American lawyer and judge

Stephen Michael Lachs (born September 1939) is an American lawyer and retired judge. Lachs served as a judge of the Los Angeles County Superior Court from 1979 to 1999. He was the first openly gay judge appointed in the United States and is thought to be the first openly gay judge appointed anywhere in the world.

==Early life and education==
Lachs received a Bachelor of Arts from the University of California, Los Angeles in 1960 and a Bachelor of Laws from the University of California, Los Angeles School of Law in 1963.

==Judicial service==
From 1975 to 1979, Lachs served as a commissioner of the Los Angeles County Superior Court.

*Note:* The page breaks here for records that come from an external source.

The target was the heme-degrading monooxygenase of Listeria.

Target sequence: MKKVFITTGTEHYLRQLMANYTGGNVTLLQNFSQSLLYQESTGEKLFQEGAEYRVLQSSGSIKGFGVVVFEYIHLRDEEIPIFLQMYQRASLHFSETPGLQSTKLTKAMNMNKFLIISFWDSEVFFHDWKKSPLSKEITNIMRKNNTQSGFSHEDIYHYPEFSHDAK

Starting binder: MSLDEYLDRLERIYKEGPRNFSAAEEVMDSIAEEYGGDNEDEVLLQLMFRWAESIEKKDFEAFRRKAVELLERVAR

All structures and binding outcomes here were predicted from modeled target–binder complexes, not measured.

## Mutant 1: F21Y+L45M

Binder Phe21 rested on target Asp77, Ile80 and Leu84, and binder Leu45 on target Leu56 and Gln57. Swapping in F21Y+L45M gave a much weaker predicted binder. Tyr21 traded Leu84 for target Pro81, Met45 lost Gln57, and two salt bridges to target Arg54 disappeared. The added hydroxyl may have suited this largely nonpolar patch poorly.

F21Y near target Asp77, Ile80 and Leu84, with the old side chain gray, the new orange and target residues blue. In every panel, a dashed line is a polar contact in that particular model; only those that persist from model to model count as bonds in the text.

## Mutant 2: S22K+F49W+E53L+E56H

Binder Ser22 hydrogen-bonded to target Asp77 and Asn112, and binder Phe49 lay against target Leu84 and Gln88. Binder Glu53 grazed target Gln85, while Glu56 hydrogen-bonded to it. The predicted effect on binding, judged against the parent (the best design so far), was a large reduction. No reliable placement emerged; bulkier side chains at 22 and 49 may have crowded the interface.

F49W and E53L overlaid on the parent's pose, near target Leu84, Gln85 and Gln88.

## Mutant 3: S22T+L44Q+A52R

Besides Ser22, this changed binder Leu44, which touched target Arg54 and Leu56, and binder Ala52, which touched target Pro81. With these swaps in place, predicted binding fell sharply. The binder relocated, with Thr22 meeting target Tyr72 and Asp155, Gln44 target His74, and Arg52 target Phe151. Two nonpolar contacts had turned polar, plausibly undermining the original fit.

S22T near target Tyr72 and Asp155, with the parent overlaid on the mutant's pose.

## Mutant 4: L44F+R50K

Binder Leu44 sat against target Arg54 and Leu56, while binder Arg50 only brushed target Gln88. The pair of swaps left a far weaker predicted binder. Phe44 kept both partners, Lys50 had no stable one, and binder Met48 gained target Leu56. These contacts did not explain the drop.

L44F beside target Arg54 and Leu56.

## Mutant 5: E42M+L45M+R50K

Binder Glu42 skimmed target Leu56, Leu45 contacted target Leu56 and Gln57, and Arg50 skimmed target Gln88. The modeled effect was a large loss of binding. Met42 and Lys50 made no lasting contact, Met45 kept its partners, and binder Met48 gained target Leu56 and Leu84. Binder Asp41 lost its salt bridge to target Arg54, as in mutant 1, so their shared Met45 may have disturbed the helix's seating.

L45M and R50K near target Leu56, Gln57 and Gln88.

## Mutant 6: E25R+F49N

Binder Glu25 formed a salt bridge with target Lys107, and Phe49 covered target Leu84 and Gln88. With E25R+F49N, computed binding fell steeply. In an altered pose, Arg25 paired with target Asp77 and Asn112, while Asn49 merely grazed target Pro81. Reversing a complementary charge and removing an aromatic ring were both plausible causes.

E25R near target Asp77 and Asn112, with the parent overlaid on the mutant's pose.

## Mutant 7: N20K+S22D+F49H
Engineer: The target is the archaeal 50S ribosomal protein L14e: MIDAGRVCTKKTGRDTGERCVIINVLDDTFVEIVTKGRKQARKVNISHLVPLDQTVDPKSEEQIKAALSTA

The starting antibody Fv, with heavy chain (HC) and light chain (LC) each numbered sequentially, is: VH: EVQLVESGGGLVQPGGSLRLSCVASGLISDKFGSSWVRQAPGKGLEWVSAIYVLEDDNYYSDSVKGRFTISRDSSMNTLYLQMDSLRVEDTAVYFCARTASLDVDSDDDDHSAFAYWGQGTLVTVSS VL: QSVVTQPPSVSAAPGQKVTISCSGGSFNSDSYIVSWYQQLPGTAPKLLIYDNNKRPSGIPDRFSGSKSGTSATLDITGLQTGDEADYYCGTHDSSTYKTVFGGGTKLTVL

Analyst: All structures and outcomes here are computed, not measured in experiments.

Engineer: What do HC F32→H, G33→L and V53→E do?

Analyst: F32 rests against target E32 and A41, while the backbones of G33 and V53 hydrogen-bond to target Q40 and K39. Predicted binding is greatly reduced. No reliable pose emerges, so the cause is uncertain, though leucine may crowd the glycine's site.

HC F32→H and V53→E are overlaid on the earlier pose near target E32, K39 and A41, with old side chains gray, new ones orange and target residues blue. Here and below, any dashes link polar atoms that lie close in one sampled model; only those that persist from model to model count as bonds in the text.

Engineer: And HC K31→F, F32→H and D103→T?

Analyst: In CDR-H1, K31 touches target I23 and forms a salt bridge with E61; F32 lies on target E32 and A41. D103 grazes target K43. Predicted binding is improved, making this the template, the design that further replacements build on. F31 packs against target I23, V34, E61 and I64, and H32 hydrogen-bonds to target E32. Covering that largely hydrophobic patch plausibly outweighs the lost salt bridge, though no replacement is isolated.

In 1979, Lachs received a judicial appointment to the Los Angeles County Superior Court from Jerry Brown, who was beginning his second term as Governor of California. Brown had completed his first term as governor without appointing any openly gay people to any position, but he cited the failed 1978 Briggs Initiative, which sought to ban homosexuals from working in California's public schools, for his increased support of gay rights. As the first openly gay judge serving in the world, Lachs inspired many people along the journey for gay rights.

Lachs retired from the bench on October 3, 1999.

==Michael Jackson custody dispute==
After retiring from the bench, Lachs worked for Action Dispute Resolution Services, a private company that offers mediation services for civil disputes. In 1999, Lachs was hired as a private judge by singer Michael Jackson and his ex-wife Debbie Rowe to mediate their custody dispute. Lachs granted Rowe's 2001 request to terminate her parental rights, but subsequently reversed that decision during a 2005 hearing. In December 2005, Lachs recused himself from the case after being accused by Jackson's lawyers of bias against Jackson.